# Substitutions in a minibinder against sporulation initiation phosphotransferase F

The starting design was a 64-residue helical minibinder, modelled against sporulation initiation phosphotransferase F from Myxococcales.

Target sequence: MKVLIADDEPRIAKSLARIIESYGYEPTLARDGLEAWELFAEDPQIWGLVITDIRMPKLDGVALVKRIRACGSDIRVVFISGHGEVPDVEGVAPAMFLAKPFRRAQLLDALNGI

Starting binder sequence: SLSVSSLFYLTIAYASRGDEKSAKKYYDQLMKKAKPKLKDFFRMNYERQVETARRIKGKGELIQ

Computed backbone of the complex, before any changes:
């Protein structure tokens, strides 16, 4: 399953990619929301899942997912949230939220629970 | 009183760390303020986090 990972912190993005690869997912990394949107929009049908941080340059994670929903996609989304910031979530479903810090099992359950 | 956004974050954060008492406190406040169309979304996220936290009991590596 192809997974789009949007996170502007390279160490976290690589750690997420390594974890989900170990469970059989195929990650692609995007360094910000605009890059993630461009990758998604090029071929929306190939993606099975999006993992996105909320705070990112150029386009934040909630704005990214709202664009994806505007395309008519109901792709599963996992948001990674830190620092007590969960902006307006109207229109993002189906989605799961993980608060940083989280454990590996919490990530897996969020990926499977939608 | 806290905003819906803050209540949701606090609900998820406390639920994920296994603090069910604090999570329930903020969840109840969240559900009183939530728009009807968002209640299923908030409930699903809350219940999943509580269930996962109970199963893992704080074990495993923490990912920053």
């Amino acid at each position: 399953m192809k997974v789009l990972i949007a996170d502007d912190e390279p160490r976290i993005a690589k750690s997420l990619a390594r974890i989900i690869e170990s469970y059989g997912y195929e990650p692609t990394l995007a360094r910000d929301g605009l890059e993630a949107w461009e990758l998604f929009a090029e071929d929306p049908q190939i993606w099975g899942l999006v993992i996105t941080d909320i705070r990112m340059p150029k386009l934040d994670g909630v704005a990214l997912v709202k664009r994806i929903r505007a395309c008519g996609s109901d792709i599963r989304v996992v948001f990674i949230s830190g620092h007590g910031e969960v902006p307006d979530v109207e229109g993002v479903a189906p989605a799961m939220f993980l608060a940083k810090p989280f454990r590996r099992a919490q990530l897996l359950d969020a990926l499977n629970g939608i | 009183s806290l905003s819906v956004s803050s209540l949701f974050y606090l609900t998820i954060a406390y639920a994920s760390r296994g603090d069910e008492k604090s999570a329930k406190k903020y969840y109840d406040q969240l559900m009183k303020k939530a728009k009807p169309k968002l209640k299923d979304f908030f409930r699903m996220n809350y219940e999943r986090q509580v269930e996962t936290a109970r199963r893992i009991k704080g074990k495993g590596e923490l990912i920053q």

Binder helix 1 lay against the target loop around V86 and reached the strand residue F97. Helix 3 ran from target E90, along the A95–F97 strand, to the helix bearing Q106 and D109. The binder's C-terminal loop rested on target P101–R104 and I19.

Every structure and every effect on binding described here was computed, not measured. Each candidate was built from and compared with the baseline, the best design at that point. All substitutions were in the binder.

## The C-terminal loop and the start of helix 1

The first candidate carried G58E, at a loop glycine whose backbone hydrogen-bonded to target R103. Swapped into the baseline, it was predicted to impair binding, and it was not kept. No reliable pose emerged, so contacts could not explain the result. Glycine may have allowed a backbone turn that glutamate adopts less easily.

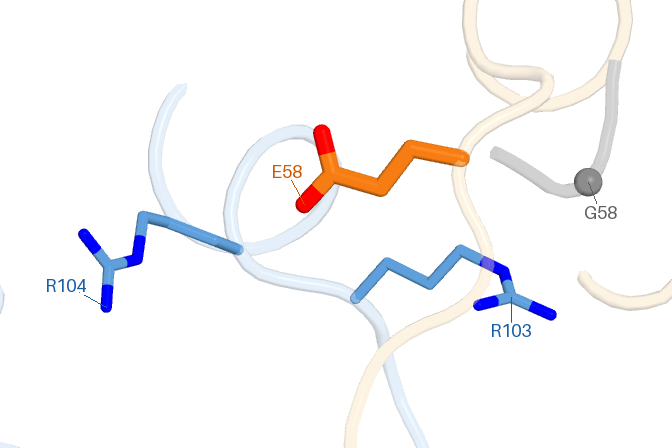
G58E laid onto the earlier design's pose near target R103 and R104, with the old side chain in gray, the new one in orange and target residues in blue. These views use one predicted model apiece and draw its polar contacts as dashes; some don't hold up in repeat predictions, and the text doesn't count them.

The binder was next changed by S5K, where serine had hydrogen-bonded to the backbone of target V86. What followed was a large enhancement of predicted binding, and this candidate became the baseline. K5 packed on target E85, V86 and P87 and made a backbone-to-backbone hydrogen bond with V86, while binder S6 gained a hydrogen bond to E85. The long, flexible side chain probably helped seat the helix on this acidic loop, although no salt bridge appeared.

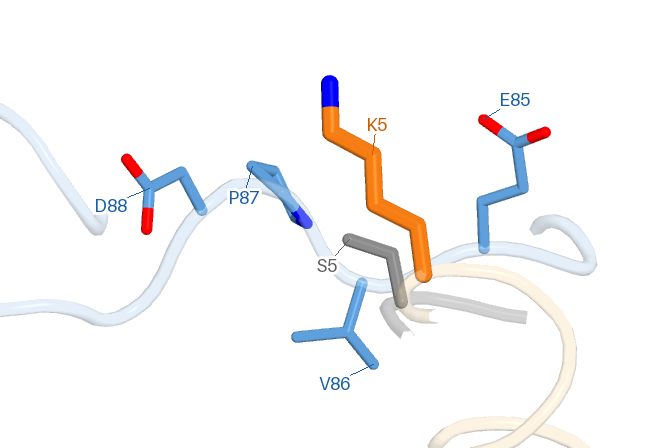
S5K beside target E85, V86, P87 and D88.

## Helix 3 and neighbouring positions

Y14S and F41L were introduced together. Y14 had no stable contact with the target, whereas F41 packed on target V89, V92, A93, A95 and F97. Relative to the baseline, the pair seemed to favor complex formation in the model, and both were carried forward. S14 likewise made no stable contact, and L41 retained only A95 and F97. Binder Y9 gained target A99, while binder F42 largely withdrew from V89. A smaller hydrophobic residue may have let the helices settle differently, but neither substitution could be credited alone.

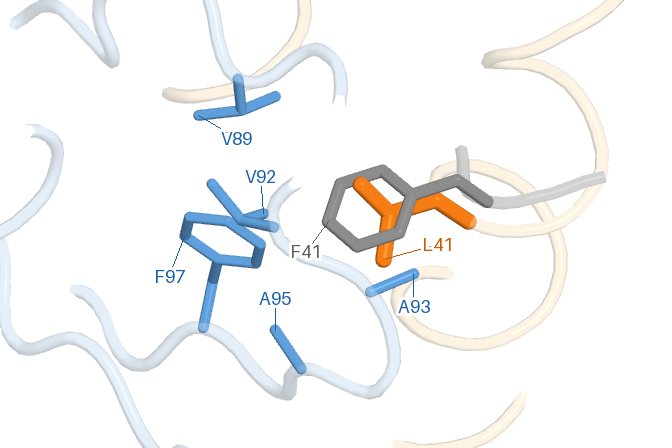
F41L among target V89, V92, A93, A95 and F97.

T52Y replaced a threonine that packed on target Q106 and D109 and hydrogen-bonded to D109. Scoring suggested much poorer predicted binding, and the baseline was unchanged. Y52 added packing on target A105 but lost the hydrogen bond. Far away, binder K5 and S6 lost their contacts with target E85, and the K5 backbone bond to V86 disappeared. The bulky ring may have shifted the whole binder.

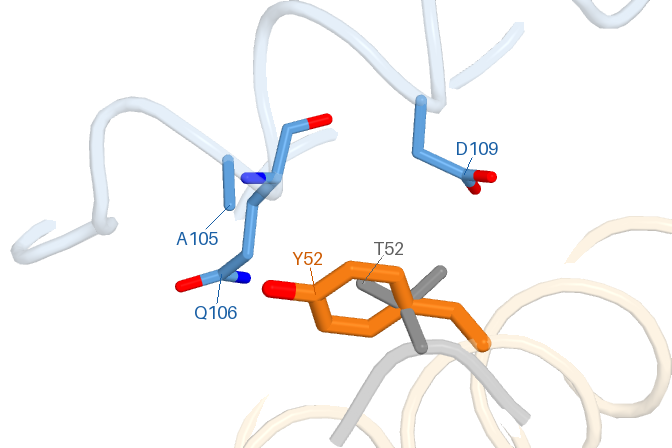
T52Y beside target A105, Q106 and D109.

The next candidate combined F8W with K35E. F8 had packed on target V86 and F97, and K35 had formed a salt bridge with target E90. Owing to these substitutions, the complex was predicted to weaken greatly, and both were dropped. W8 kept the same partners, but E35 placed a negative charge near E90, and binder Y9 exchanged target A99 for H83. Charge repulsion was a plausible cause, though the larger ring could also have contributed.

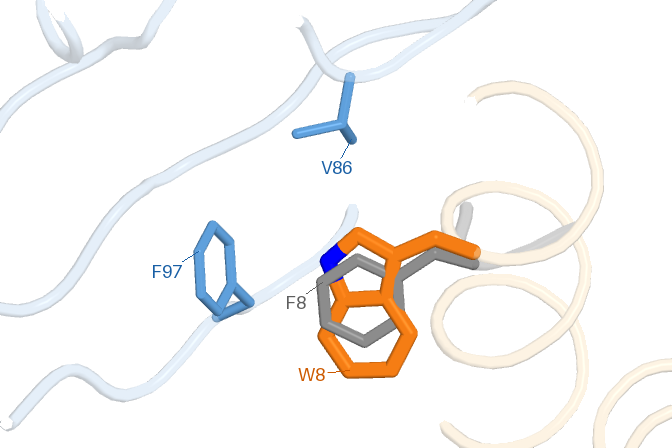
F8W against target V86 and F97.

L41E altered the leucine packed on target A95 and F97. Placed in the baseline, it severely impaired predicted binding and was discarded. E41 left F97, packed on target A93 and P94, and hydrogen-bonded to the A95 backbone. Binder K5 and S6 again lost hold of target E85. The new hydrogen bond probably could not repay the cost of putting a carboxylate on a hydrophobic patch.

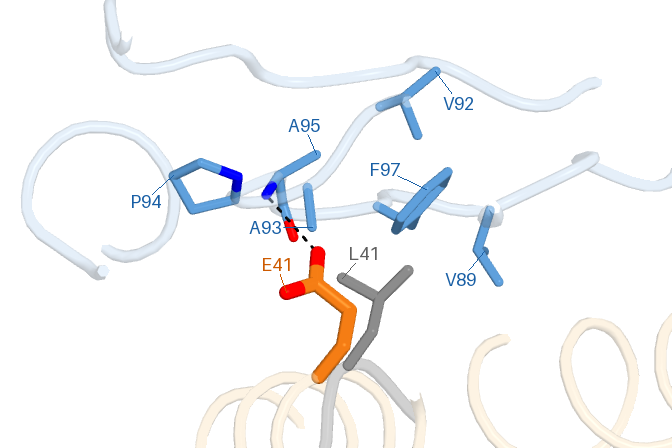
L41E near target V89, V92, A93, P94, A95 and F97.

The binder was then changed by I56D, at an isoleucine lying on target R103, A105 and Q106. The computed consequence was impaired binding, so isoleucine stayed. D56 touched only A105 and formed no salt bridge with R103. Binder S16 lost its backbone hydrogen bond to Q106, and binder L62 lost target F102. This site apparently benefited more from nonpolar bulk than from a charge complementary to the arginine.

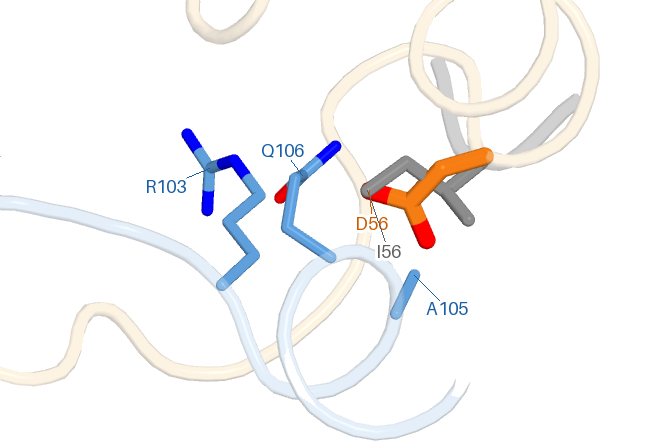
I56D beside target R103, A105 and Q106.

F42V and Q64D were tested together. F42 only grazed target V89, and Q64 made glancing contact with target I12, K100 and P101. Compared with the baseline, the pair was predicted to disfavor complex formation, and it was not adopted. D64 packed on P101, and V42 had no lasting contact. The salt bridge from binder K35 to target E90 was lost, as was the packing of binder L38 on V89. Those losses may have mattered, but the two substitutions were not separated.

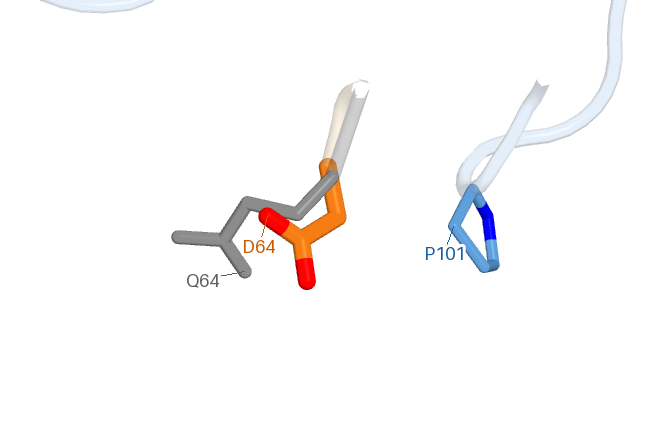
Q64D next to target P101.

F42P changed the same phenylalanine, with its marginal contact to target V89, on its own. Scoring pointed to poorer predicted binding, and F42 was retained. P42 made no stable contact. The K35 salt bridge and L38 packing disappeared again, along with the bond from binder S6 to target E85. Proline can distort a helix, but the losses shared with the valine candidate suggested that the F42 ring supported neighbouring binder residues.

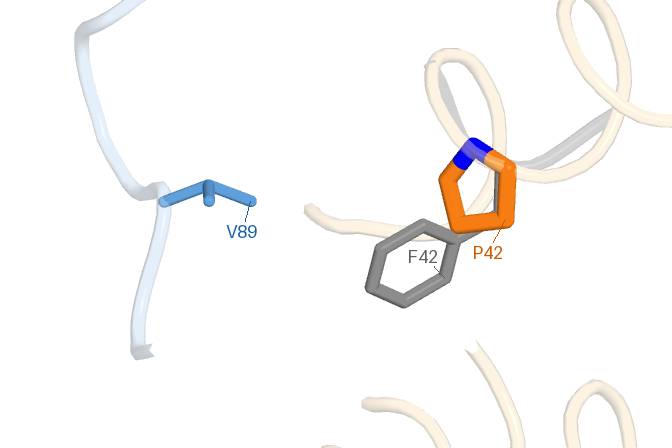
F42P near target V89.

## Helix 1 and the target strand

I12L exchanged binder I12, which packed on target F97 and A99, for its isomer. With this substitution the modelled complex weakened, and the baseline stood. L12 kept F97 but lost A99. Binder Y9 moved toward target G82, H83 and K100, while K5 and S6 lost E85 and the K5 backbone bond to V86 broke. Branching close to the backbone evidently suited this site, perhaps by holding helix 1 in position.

------------------------------------

**What needs to be done:**
Please find how many lines of the entries above include the string "beside", giving the number and nothing else.

**Solution to this task:**
3